The display is slightly softer and warmer in tone than the red-orange of the standard species. Hummingbirds visit the flowers regularly and the plant is notably drought-tolerant once the root system has fully established itself.

Loofah Vine

Grown ornamentally as much as practically, loofah produces large, bright yellow flowers with five spreading petals on a vigorous tropical climber that covers pergolas and fences quickly in warm, humid weather.
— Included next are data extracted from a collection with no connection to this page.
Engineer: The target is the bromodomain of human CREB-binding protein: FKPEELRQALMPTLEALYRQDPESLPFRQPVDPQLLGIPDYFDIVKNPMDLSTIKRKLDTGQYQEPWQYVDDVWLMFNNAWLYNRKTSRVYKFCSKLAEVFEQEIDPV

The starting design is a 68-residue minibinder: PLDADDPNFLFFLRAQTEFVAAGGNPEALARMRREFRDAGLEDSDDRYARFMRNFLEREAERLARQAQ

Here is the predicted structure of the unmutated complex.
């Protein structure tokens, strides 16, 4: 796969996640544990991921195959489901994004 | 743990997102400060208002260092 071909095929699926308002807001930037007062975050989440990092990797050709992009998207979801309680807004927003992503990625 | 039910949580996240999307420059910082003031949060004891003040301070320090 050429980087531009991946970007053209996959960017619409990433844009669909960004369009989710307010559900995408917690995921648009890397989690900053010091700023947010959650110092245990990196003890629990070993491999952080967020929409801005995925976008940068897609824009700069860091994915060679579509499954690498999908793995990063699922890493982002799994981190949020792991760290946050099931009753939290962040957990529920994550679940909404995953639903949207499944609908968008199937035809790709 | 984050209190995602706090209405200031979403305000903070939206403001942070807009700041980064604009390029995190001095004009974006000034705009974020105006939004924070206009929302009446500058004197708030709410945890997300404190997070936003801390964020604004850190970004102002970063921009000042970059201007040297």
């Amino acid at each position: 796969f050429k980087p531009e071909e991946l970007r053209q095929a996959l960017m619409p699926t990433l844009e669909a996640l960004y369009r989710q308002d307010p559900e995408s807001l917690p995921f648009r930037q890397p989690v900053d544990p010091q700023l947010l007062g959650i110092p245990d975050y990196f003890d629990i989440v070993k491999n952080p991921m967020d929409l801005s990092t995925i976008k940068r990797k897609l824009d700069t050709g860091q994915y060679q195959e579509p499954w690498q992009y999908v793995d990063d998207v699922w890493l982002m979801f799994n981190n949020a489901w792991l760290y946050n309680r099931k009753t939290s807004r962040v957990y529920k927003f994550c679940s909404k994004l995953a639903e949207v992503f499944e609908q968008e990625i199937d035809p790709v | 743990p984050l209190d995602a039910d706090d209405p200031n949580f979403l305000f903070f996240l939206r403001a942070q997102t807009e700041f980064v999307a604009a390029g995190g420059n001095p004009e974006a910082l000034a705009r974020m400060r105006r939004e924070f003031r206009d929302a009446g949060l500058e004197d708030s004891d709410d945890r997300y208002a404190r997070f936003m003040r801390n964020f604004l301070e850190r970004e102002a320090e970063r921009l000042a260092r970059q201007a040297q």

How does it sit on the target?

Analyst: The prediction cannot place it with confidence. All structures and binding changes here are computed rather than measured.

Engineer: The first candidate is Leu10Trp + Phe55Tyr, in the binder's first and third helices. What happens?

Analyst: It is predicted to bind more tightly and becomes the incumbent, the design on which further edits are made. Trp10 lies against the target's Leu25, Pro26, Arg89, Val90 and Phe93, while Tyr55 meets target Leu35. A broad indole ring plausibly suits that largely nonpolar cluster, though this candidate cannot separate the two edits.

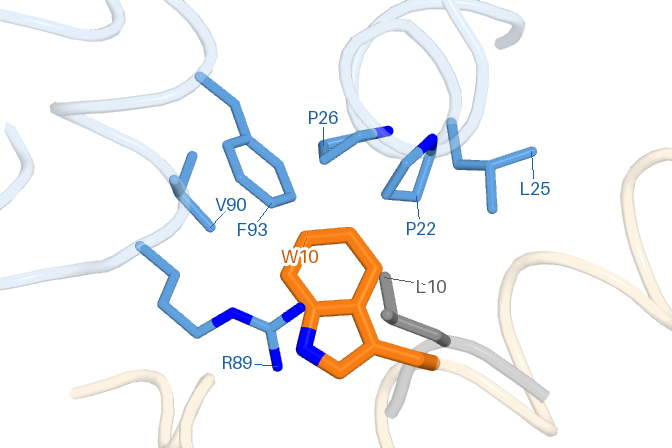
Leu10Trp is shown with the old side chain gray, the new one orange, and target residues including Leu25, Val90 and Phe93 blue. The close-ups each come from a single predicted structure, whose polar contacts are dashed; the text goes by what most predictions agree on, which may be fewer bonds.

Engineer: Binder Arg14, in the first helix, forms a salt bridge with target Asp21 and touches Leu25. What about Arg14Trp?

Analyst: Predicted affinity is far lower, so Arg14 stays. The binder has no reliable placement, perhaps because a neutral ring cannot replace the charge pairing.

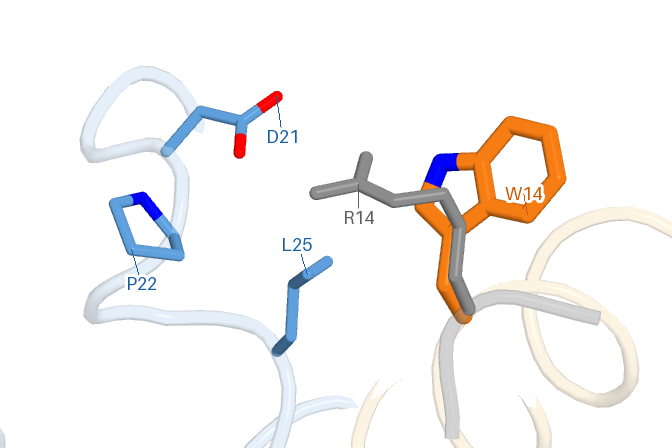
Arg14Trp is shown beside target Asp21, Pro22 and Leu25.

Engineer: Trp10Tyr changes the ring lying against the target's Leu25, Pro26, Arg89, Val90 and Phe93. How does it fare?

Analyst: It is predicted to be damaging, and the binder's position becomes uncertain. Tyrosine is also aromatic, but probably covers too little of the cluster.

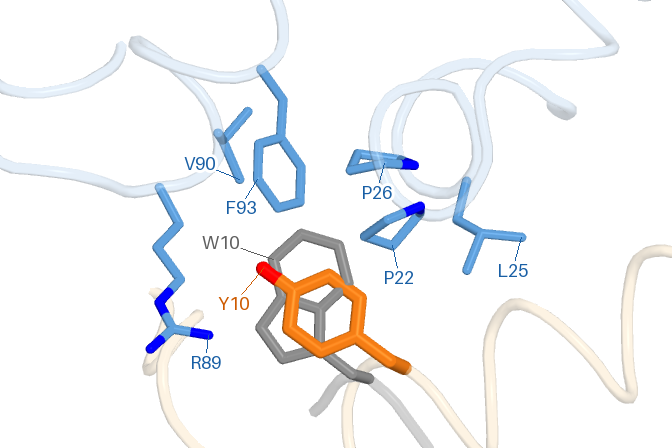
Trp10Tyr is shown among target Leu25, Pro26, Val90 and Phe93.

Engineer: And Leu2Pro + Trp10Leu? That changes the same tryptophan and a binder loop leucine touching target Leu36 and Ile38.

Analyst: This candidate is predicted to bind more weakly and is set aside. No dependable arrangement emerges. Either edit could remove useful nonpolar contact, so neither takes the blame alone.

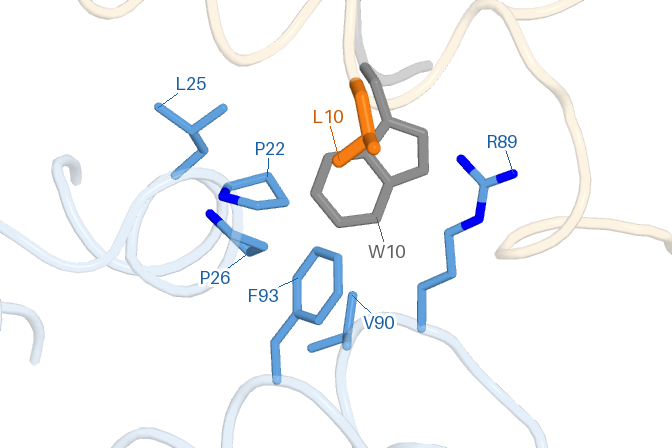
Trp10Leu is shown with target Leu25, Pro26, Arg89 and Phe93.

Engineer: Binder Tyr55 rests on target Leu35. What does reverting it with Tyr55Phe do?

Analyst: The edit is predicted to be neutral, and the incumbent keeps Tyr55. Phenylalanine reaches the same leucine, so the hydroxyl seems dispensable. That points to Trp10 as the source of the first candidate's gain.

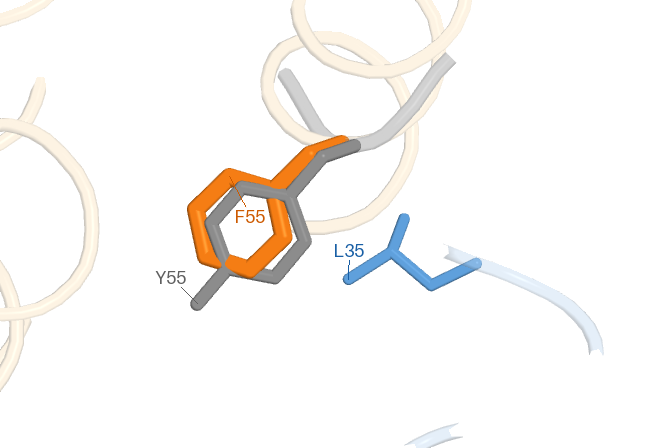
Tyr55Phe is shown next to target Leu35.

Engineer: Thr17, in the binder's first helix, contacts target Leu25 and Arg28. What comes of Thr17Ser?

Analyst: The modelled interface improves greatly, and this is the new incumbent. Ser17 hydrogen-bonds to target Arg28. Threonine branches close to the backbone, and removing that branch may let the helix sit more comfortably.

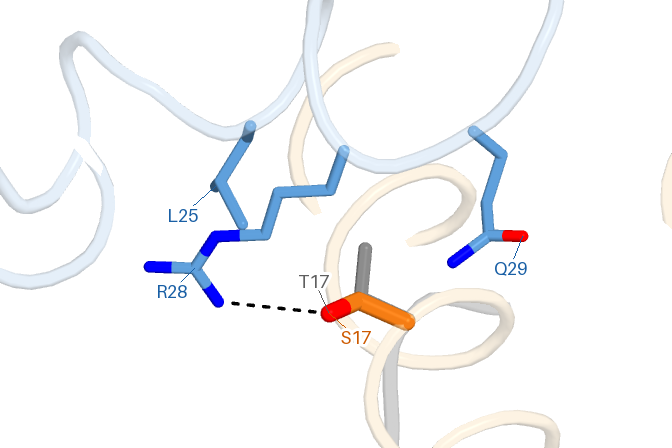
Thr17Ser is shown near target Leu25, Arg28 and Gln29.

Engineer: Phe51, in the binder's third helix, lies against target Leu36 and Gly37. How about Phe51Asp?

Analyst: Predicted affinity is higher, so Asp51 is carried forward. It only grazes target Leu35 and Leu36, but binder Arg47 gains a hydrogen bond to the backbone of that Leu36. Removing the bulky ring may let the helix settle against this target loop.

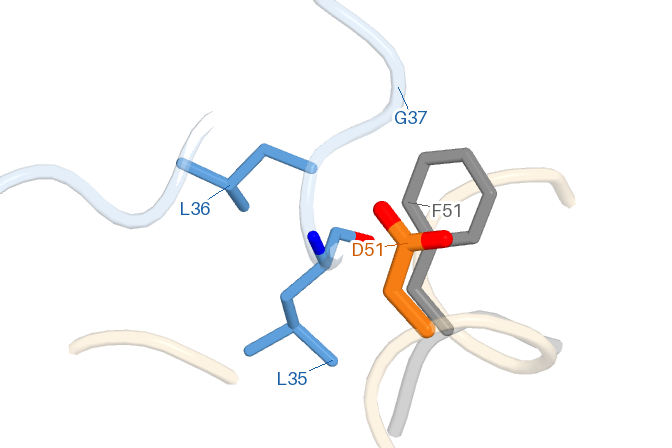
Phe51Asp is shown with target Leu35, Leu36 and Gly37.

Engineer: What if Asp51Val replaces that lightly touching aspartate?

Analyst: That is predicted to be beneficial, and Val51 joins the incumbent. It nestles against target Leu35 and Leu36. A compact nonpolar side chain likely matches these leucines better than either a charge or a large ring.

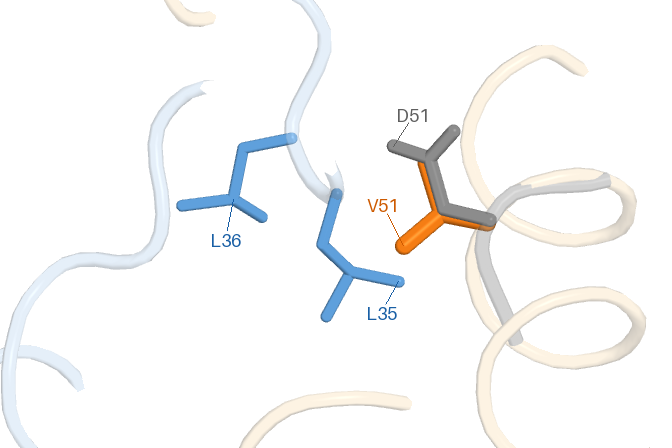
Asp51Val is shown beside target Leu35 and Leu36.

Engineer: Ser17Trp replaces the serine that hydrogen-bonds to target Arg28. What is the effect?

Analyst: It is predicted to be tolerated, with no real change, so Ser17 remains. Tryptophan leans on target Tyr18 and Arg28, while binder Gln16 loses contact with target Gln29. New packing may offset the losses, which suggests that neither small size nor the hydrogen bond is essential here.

The flowers are followed by long, cylindrical fruits — the dried interior of which is the familiar loofah sponge. Even without harvesting the fruits, the bold foliage and consistent yellow flower production make it a worthwhile ornamental in a tropical garden.

Golden Clematis

Small, nodding, lantern-shaped flowers in clear yellow hang from wiry stems in late summer and autumn, followed by fluffy, silvery seed heads that persist well into winter.

The flowers are produced over a long period rather than in a single flush, and the seed heads that follow are nearly as ornamental as the blooms themselves. It twines through surrounding shrubs and open trellis with a light touch rather than smothering whatever it climbs through.

Banksia Rose

A vigorous climbing rose that produces its flowers in a single generous flush in spring — small, fully double pompom blooms in pale yellow or white carried in dense clusters that cover the long, arching canes almost completely.

It grows to a considerable size over many years and requires a strong, permanent support structure capable of carrying substantial weight. Unlike repeat-flowering roses, it blooms once per year but does so with a generosity that few other climbing plants match in spring.

Yellow Morning Glory

A less common alternative to the familiar purple and blue morning glory species, this produces wide funnel-shaped flowers in warm yellow with a slightly orange centre on fast-twining stems throughout summer.

Each flower follows the same single-day pattern as its relatives — open in the morning, closed and spent by afternoon. It climbs readily up netting, wire, and through surrounding vegetation and grows quickly enough to cover a fence from seed within a few weeks of germination.

Yellow Flame Vine

A tropical climber that produces clusters of small, bright yellow tubular flowers along arching stems through warm months, with the display most intense during the dry season when the plant sheds some of its foliage and directs its energy into flowering.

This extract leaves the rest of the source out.